Hundreds gather for judge's memorial -, South Georgia News, Weather, Sports

Hundreds gather for judge's memorial

Atlanta- Judge Rowland Barnes' friends, family members, and co-workers attended the memorial service at the Georgia convention center in College Park Thursday.

The courthouse where the shootings happened was closed so the 400 employees who work there could attend the service. Judge Barnes was remembered as a beloved friend and someone known for his perseverance in life and his career.

Barnes, his court reporter, and a sheriff's deputy were shot to death last Friday when a gunman overpowered a deputy and took her gun.

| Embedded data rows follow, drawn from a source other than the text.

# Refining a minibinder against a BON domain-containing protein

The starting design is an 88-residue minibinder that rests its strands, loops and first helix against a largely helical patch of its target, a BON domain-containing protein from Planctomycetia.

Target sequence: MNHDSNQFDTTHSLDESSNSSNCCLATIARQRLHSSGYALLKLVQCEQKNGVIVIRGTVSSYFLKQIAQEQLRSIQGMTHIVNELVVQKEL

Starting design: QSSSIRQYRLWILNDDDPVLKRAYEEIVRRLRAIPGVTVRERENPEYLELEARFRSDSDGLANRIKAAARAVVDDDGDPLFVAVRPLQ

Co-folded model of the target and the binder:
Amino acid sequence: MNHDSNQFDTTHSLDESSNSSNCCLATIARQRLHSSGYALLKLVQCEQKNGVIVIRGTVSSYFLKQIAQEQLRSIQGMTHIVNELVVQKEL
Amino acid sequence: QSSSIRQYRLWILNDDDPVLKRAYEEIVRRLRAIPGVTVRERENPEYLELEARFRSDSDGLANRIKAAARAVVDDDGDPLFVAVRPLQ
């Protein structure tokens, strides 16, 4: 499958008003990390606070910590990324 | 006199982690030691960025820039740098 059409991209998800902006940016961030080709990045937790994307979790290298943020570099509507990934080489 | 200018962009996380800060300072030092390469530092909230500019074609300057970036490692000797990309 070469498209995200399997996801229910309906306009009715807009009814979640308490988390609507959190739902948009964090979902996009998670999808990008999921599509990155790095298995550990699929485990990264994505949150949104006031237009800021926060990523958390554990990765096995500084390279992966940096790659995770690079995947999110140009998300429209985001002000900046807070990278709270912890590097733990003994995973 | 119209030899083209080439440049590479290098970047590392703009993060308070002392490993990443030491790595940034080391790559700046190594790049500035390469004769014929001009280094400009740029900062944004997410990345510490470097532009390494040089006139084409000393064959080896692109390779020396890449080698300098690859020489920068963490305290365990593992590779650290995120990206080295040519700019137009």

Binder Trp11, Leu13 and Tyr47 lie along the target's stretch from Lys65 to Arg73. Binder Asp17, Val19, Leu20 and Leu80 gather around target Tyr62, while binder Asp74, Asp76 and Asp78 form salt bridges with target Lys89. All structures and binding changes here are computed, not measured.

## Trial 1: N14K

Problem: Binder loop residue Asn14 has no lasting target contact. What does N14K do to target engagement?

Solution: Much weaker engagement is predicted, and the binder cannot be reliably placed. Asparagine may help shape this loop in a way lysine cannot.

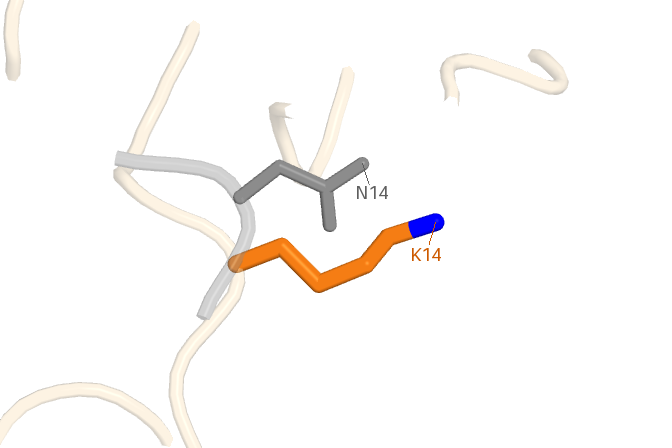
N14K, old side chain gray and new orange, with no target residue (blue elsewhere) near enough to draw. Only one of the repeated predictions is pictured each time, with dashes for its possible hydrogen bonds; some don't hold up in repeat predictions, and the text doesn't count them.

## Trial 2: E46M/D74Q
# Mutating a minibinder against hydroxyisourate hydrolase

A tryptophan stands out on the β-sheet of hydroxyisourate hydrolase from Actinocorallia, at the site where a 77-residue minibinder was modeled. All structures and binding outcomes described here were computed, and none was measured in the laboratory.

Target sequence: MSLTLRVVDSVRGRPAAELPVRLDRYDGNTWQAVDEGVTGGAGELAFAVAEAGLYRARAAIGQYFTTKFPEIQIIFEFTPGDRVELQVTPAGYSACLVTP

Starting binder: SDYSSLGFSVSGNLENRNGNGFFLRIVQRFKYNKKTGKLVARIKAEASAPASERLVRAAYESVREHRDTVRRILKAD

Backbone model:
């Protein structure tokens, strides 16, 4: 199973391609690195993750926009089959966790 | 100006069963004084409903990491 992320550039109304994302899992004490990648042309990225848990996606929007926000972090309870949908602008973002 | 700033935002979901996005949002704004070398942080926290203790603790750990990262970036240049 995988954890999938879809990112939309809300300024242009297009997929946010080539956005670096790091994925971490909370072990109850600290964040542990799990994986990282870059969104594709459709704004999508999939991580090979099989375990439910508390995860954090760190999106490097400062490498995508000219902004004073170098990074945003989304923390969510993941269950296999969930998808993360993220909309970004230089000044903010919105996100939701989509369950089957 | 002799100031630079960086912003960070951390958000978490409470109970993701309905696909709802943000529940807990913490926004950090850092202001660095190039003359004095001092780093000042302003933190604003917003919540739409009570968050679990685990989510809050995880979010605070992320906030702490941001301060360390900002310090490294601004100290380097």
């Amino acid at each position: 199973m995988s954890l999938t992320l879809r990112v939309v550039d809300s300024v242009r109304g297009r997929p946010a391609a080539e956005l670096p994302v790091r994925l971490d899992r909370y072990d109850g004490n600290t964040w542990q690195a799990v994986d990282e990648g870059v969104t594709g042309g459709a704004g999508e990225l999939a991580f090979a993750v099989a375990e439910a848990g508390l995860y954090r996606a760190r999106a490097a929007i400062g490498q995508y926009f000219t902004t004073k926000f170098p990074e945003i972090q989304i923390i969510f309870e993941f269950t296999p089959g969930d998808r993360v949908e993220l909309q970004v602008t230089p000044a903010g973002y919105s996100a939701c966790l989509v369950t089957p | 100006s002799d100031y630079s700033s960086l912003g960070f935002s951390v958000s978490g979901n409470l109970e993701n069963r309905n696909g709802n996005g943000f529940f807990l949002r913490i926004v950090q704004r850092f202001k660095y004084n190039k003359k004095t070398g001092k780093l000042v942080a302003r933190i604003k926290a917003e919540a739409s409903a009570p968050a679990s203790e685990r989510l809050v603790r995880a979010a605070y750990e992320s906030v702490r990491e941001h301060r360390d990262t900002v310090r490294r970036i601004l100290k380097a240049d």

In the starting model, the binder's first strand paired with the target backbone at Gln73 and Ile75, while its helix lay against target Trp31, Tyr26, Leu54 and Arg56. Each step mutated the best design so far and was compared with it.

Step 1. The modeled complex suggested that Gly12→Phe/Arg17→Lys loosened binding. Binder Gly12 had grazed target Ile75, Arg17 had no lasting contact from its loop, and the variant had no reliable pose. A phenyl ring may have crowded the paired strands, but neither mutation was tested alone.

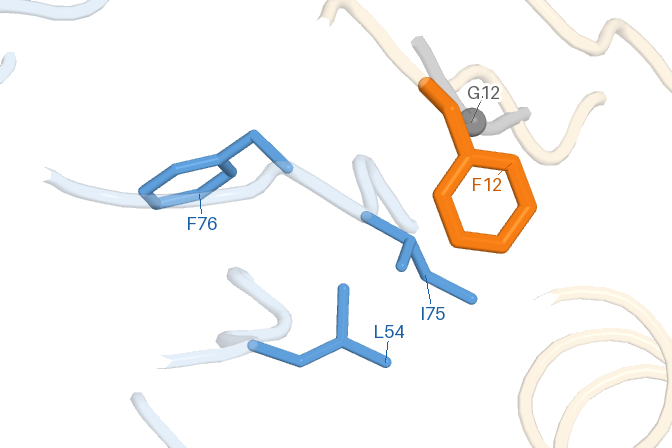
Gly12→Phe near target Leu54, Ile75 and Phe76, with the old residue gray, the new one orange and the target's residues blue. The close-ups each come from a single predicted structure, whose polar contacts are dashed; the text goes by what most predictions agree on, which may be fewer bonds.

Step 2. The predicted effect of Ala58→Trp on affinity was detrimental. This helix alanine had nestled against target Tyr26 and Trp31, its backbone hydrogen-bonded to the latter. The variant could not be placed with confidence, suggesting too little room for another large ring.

Friends and family are also remembering the deputy killed last Friday, Sgt. Hoyt Teasley, who died while pursuing Brian Nichols after he shot judge Barnes and his court reporter inside their courtroom. Mourners paid their respects at a public viewing in southwest Atlanta. Sgt. Teasley's funeral is Friday.

The deputy who Brian Nichols overpowered will probably not be able to remember what happened. Cynthia Hall's doctor says her injuries resemble those sustained from a car crash or falling off a ladder. Police say Brian Nichols attacked her Friday as she was escorting him to his retrial for rape.

She has a traumatic brain injury. Her brain is bruised and bleeding, and her skull is fractured near her right eye.

A funeral service was held today in North Carolina for a customs agent killed in the shooting spree. About one thousand people attended the funeral for David Wilhelm at a chapel in Salisbury, North Carolina.

He was found shot to death at his unfinished home in Atlanta Saturday. Police believe Brian Nichols shot him after Nichols fled the scene of his shooting rampage.

Wilhelm was remembered as a relentless investigator, a loving husband, and generous friend.

State judges want improved safety in our courts, and they are getting it. The justice department is giving the national center for state courts $100,000 to take a look at the safety of our court. Right now there are at least 15 threats against judges or their families, including death threats. Security risks are making it harder to get people to serve on juries, and witnesses are coming to court intimidated.

A county courthouse in South Georgia is also boosting its security. Starting Monday, the Grady County courthouse will be using a personal metal detector at its entrances. Deputies say they will be checking people for items such as guns, knives, or other contraband.

Also, all visitors and employees will have to use the main front doors on the west side of the courthouse. Law enforcement will use the south doors.

Officials say Superior Court judges asked for the increased security because of the shootings that happened last Friday in Atlanta.